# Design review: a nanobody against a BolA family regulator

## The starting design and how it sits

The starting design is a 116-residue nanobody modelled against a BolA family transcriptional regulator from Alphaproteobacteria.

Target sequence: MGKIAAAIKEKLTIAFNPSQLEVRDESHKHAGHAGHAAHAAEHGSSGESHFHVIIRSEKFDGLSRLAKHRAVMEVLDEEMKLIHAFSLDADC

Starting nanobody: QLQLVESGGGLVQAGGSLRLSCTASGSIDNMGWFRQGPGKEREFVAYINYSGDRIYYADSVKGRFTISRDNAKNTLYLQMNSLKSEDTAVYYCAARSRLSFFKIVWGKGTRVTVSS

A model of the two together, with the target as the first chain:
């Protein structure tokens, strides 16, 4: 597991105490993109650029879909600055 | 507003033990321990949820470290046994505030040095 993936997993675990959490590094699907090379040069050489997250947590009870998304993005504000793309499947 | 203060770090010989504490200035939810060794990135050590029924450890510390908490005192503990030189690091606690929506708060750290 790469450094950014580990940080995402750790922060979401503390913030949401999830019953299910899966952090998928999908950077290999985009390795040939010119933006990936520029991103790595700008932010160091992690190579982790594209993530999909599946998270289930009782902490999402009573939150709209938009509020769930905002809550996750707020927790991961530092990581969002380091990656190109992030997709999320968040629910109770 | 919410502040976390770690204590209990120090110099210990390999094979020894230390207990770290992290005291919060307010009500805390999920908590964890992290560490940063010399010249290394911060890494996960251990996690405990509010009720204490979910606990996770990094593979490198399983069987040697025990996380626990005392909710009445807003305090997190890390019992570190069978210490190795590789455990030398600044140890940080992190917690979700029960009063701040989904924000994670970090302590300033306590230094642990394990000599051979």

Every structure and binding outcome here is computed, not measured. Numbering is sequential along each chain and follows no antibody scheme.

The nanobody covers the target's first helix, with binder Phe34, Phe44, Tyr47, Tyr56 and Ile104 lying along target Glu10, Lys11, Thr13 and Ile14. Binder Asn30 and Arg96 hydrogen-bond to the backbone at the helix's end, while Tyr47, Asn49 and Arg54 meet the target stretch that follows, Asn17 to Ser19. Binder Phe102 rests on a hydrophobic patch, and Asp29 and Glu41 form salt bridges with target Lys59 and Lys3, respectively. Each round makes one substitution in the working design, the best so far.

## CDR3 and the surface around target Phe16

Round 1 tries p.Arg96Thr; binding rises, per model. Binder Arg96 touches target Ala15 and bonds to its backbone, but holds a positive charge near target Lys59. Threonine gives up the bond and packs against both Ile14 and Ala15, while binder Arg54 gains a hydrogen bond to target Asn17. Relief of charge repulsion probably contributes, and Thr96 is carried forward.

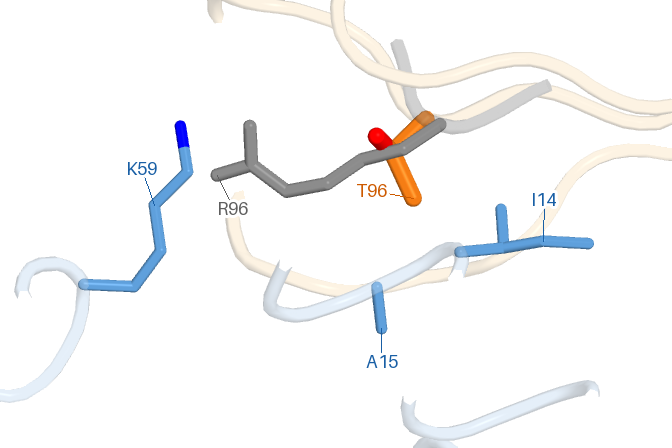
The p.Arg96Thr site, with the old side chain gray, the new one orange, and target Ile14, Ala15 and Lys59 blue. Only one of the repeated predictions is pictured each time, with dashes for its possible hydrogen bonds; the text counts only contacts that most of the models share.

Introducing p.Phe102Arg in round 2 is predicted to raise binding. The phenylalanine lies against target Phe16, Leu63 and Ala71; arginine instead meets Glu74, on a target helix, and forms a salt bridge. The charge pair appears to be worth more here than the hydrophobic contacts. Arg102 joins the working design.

- WHAT YOU ARE ASKED TO DO
Check every line above for the string "here" and copy those that have it.

- TASK SOLUTION
Every structure and binding outcome here is computed, not measured. Numbering is sequential along each chain and follows no antibody scheme.
Introducing p.Phe102Arg in round 2 is predicted to raise binding. The phenylalanine lies against target Phe16, Leu63 and Ala71; arginine instead meets Glu74, on a target helix, and forms a salt bridge. The charge pair appears to be worth more here than the hydrophobic contacts. Arg102 joins the working design.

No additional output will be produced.